== Supplied material
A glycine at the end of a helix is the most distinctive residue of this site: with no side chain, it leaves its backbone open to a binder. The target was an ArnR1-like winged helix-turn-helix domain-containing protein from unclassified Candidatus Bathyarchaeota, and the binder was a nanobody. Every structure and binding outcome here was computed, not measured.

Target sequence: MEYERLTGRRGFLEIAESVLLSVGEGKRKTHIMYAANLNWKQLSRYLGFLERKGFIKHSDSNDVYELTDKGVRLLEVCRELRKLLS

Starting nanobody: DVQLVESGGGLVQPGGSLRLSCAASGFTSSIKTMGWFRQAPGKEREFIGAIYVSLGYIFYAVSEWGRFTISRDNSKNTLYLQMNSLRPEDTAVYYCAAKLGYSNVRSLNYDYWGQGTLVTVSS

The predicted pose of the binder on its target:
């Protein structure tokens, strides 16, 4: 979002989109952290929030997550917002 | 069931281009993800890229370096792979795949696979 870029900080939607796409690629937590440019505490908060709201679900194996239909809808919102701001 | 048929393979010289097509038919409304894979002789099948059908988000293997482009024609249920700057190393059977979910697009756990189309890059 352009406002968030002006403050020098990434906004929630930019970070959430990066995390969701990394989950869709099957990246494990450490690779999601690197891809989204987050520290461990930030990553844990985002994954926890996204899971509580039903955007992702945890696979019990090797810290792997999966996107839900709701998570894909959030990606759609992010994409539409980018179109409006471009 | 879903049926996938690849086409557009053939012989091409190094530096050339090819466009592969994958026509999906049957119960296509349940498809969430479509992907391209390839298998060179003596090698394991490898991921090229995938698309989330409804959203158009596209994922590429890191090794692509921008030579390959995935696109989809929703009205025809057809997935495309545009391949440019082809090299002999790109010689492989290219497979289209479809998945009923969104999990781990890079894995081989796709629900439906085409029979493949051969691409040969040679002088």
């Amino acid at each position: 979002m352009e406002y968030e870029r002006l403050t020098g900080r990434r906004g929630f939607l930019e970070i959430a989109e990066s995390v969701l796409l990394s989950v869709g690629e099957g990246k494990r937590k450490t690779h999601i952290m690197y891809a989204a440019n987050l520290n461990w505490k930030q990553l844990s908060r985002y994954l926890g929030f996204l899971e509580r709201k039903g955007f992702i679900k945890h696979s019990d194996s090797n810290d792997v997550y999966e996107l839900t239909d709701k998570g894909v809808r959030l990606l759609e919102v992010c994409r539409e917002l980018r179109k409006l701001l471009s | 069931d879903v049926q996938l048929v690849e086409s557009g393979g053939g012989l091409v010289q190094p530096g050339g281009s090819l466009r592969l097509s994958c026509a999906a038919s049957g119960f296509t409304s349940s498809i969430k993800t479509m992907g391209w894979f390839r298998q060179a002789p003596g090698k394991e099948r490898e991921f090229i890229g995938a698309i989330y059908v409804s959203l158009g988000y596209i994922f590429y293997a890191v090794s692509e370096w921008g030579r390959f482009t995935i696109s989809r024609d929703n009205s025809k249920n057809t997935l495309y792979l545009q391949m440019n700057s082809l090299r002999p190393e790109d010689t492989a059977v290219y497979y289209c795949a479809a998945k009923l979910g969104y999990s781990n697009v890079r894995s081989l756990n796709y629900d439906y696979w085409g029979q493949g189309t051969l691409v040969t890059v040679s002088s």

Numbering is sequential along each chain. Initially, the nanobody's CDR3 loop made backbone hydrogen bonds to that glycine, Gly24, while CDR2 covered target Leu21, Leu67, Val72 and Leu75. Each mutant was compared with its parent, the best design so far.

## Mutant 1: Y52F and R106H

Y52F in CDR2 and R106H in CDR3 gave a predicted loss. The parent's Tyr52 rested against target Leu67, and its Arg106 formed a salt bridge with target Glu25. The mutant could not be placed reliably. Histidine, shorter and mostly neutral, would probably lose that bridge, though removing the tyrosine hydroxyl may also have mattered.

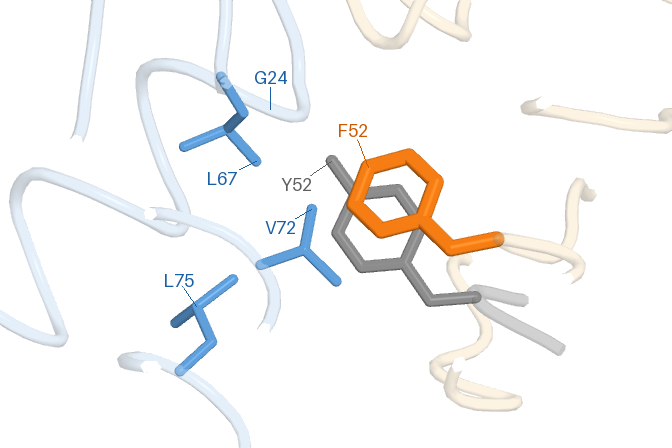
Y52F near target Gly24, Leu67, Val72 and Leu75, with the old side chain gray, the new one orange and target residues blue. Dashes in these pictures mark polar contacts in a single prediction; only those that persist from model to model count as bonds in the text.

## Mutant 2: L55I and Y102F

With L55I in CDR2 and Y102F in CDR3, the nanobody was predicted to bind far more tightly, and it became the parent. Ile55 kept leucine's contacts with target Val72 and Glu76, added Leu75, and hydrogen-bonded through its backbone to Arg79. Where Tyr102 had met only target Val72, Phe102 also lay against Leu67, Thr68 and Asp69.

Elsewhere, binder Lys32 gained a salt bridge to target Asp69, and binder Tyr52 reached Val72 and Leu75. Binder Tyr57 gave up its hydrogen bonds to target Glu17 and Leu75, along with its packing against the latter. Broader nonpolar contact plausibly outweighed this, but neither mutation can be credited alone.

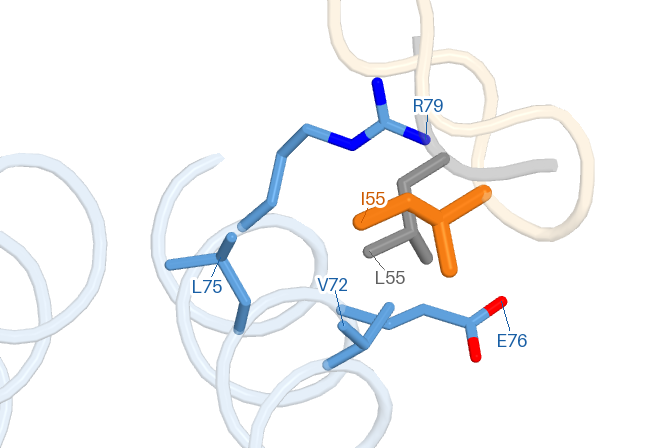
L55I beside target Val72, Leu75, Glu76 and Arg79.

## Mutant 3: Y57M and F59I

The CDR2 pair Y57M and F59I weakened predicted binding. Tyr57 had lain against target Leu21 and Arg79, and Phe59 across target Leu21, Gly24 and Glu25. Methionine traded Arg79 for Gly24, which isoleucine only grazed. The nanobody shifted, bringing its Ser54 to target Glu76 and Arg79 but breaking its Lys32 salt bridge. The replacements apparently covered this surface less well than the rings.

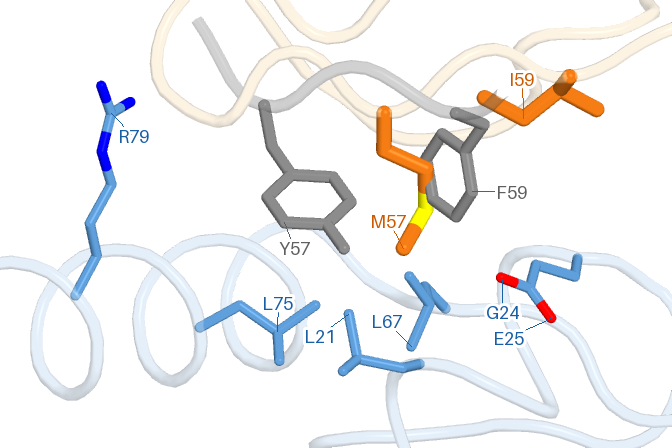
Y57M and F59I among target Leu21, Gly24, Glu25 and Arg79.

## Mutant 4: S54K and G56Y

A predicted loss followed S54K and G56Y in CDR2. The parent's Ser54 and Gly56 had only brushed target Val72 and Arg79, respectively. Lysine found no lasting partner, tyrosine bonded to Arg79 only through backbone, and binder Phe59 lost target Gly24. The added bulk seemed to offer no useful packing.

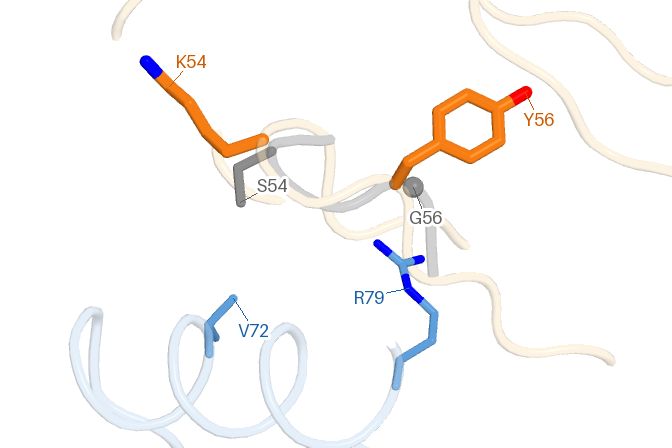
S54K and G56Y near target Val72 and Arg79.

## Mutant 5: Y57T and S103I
====
▶ [Problem statement] Please go over the data above and copy each line with "glycine" in it.

▶ [Worked solution]
A glycine at the end of a helix is the most distinctive residue of this site: with no side chain, it leaves its backbone open to a binder. The target was an ArnR1-like winged helix-turn-helix domain-containing protein from unclassified Candidatus Bathyarchaeota, and the binder was a nanobody. Every structure and binding outcome here was computed, not measured.
Numbering is sequential along each chain. Initially, the nanobody's CDR3 loop made backbone hydrogen bonds to that glycine, Gly24, while CDR2 covered target Leu21, Leu67, Val72 and Leu75. Each mutant was compared with its parent, the best design so far.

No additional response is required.